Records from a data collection
---
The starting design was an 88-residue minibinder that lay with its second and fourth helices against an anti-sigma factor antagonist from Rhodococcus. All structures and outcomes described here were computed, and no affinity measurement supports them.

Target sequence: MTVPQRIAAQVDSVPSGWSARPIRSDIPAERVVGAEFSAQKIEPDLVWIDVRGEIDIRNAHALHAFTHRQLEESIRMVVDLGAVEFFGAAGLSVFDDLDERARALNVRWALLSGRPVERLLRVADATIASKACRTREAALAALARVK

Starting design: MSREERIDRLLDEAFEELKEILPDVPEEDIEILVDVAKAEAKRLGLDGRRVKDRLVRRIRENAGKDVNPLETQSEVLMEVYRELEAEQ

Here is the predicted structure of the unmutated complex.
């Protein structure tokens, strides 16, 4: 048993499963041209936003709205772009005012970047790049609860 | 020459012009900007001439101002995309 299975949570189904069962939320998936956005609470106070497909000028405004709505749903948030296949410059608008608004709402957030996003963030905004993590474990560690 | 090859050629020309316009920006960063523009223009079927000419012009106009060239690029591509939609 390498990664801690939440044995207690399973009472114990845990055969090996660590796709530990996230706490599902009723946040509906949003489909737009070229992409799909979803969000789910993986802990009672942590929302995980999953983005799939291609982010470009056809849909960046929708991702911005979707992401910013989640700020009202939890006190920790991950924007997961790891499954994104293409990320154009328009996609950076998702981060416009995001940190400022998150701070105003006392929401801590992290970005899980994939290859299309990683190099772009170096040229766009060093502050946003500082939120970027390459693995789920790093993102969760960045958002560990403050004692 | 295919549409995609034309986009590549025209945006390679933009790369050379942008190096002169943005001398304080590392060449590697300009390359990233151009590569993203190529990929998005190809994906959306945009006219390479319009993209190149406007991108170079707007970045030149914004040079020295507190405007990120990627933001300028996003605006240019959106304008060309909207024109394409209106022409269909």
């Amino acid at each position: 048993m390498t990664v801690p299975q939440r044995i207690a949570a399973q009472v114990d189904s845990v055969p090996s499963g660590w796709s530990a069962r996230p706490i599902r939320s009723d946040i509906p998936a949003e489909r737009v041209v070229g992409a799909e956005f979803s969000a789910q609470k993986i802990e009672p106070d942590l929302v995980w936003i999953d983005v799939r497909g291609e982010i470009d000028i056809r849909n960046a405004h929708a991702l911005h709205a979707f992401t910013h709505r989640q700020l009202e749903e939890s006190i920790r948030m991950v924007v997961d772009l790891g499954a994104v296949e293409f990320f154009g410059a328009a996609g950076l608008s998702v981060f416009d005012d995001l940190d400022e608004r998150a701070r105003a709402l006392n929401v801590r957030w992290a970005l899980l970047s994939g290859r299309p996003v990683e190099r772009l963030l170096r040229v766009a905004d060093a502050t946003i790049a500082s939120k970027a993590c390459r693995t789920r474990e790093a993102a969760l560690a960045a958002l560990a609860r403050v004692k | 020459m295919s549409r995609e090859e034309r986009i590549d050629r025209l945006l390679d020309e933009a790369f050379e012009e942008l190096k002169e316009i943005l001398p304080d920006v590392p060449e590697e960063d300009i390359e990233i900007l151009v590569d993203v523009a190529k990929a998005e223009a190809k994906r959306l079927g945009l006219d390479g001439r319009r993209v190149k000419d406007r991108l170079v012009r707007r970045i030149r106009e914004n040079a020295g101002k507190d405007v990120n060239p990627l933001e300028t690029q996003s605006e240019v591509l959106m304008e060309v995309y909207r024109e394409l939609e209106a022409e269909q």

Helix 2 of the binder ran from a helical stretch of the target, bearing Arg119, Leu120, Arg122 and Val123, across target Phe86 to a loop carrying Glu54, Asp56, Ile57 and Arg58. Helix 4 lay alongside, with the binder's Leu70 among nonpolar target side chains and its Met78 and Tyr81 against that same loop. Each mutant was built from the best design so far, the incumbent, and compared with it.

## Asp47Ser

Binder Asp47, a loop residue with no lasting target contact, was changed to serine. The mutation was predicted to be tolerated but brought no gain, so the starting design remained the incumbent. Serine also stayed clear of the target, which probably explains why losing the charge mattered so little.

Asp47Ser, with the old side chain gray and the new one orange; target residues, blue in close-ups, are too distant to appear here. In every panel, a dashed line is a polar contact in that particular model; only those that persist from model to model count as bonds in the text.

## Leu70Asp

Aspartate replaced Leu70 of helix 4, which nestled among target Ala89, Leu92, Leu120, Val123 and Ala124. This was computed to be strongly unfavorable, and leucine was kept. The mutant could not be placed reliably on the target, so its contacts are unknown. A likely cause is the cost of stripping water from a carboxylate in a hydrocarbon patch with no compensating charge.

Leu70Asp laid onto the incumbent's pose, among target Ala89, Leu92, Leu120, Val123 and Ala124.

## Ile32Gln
---
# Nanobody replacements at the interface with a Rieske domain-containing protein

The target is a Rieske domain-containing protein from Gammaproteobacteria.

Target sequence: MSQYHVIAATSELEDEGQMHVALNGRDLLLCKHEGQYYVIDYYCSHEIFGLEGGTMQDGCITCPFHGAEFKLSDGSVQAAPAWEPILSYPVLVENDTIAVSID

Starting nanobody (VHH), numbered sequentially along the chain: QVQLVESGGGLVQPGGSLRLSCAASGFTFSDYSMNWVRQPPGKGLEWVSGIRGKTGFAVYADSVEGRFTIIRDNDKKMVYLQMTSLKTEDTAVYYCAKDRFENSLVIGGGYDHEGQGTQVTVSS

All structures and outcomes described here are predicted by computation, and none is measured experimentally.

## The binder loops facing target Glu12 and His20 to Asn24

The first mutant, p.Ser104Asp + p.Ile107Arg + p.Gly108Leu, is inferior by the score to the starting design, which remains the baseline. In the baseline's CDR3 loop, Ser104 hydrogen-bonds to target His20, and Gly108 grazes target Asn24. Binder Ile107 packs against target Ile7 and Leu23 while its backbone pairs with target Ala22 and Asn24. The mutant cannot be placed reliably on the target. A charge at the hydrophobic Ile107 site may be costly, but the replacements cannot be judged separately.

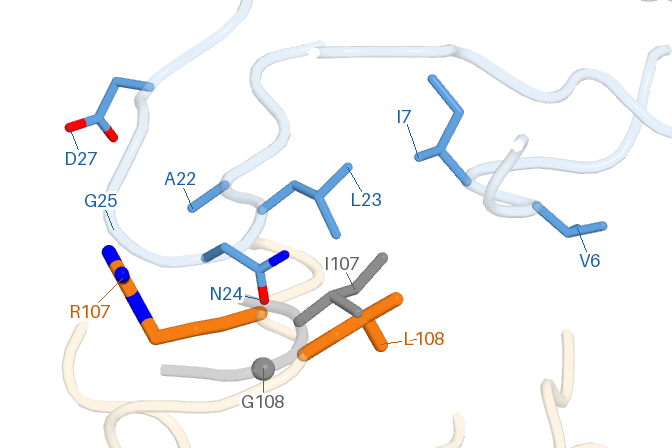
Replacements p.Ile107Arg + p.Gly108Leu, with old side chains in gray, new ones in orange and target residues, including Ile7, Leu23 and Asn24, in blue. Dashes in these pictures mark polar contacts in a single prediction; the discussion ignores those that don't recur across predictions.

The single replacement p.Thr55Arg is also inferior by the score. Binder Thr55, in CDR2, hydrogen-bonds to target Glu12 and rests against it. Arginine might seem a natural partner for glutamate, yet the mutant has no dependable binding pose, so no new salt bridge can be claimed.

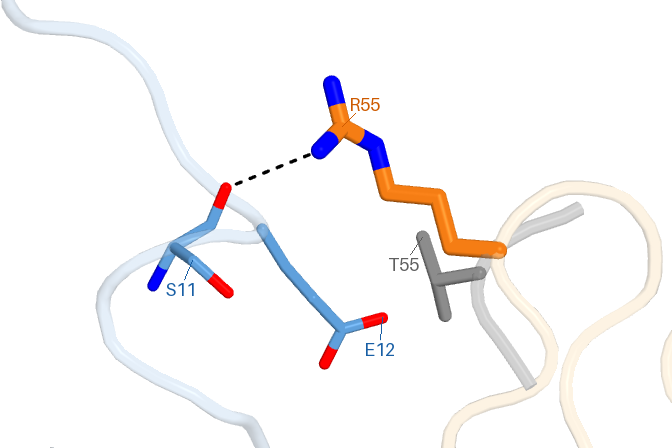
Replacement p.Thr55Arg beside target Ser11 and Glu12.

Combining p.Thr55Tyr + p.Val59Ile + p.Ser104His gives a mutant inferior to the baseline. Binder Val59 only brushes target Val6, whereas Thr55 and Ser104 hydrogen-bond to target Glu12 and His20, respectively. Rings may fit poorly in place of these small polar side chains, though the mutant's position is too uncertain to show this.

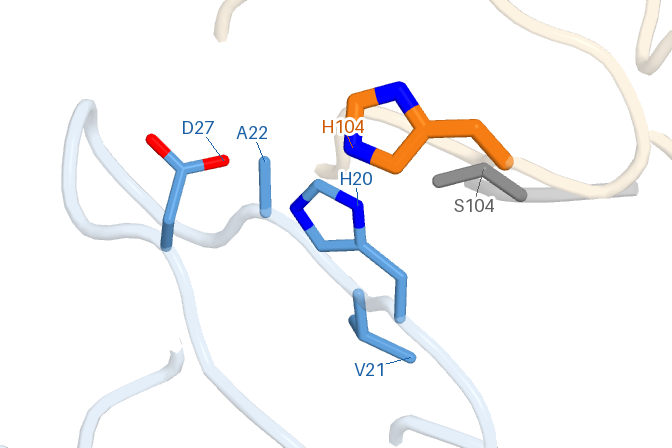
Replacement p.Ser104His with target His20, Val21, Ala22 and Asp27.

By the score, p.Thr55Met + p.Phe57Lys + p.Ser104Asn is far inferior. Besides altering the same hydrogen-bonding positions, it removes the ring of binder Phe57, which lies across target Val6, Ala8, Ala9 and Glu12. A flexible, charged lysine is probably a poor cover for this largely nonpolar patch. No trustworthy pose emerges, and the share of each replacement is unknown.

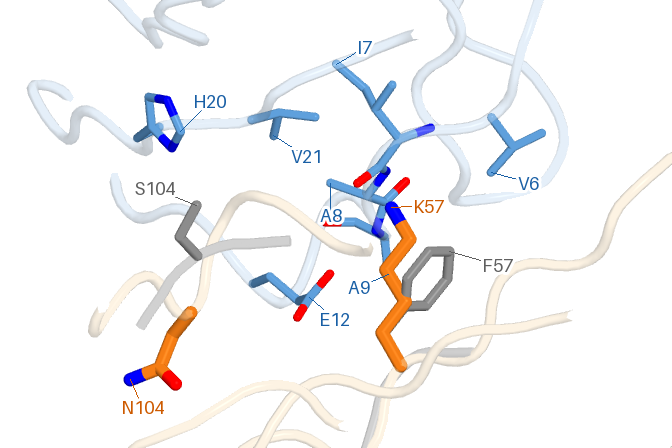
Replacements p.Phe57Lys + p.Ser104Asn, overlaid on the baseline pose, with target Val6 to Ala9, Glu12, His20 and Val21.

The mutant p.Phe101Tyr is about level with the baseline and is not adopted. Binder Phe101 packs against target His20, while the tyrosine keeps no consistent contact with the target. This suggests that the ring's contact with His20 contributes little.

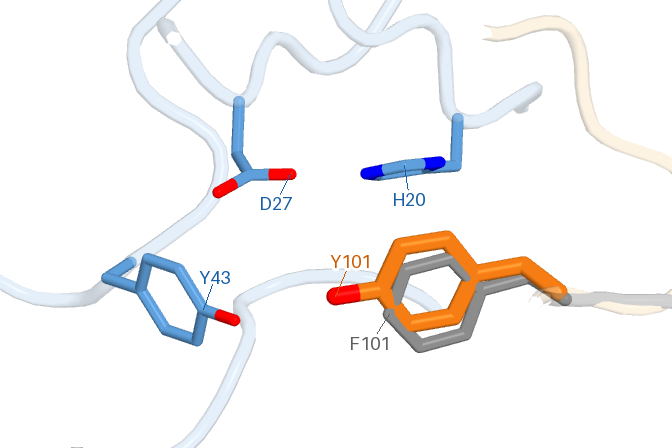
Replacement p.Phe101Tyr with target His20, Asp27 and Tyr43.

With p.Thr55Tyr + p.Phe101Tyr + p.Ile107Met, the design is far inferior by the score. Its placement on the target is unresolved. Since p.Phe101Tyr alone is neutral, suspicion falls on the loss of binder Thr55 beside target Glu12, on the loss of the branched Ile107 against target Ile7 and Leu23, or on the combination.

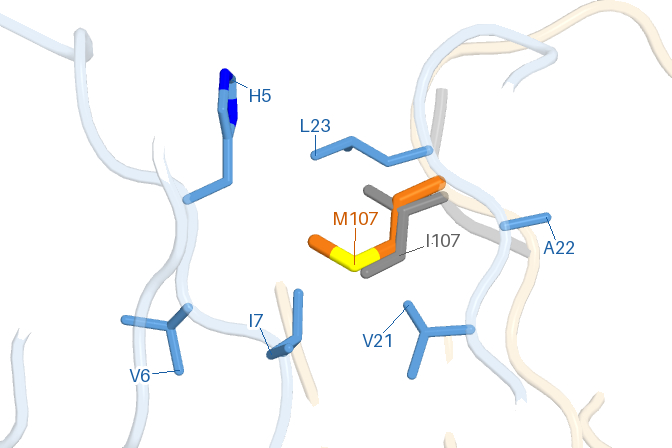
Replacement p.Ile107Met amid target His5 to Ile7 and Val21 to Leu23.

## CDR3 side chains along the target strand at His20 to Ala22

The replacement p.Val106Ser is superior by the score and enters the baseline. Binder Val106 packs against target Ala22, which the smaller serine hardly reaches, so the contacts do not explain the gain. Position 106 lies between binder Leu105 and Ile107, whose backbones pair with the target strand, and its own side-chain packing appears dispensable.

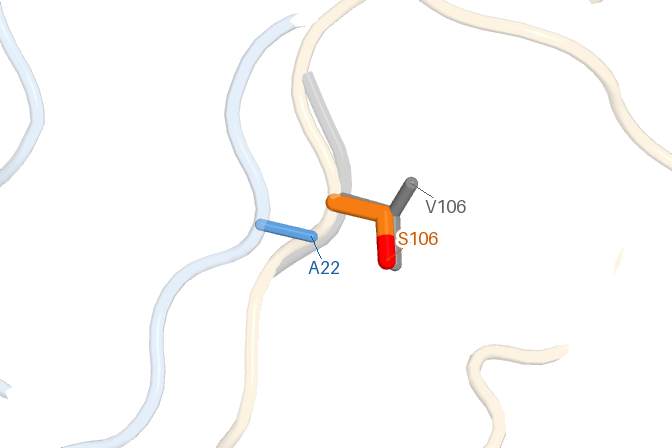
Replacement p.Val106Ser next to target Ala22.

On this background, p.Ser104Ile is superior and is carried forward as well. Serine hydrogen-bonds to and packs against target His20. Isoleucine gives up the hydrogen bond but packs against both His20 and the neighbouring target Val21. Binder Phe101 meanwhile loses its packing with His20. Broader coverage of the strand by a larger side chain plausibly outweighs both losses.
---
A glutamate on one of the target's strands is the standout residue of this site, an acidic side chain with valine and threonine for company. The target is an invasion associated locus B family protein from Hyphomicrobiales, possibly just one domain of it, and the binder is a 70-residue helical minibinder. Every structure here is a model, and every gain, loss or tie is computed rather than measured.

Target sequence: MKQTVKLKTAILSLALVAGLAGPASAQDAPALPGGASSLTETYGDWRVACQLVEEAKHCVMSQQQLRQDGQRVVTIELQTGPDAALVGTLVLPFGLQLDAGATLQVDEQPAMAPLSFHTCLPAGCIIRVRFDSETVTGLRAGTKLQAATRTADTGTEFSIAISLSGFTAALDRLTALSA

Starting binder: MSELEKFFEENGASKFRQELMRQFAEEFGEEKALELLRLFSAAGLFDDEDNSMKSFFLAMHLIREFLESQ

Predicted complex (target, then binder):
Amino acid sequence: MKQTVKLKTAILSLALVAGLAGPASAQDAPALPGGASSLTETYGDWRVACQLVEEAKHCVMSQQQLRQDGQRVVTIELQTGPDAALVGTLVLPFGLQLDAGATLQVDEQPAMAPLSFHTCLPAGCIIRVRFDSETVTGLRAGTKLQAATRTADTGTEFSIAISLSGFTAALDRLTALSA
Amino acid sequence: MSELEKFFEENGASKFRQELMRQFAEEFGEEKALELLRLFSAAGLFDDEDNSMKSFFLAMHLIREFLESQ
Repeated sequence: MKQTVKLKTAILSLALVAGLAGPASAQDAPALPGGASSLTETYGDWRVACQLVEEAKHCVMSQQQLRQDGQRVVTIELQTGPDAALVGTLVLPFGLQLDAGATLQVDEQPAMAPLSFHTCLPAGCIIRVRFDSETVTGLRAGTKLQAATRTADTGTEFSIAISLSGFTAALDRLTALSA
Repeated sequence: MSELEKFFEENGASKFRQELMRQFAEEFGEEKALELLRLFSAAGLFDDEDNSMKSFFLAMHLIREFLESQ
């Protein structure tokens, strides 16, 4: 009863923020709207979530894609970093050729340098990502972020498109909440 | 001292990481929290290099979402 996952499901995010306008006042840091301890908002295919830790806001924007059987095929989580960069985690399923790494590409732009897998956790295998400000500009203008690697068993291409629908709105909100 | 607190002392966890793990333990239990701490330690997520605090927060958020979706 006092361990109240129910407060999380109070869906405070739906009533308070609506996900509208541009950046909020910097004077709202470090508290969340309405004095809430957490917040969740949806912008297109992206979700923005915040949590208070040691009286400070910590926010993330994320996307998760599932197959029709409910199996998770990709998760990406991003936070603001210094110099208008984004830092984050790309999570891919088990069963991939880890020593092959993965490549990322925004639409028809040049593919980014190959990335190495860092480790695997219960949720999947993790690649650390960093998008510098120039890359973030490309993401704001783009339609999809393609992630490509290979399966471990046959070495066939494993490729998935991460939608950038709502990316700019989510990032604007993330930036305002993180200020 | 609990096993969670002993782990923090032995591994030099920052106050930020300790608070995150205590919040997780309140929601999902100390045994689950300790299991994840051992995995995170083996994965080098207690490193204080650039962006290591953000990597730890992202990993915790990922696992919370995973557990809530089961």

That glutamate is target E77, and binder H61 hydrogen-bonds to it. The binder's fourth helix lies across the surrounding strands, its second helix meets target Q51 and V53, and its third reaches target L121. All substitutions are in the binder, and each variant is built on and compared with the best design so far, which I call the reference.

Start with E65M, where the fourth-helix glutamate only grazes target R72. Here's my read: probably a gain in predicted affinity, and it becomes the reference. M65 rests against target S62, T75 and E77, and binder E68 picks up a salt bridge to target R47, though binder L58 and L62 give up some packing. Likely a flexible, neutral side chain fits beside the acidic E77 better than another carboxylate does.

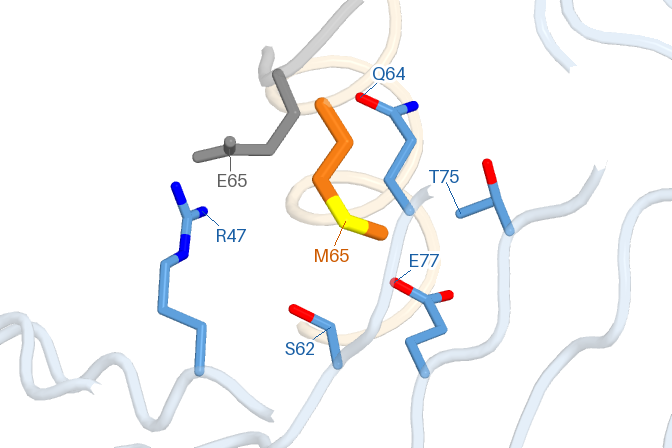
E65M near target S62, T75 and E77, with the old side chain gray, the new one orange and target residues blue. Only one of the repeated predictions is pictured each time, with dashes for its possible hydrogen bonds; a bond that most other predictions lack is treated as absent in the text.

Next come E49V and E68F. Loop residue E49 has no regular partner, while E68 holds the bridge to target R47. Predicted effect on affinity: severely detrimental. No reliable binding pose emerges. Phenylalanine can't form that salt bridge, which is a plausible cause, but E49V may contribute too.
---
■ **Task prompt**
Starting at the line with "Replacement p.Thr55Arg beside" in the entries above, write out every line exactly until the line with "Replacement p.Ser104His with" has been written. Include no pictures and nothing more.

■ **Result for this exercise**
Replacement p.Thr55Arg beside target Ser11 and Glu12.

Combining p.Thr55Tyr + p.Val59Ile + p.Ser104His gives a mutant inferior to the baseline. Binder Val59 only brushes target Val6, whereas Thr55 and Ser104 hydrogen-bond to target Glu12 and His20, respectively. Rings may fit poorly in place of these small polar side chains, though the mutant's position is too uncertain to show this.

Replacement p.Ser104His with target His20, Val21, Ala22 and Asp27.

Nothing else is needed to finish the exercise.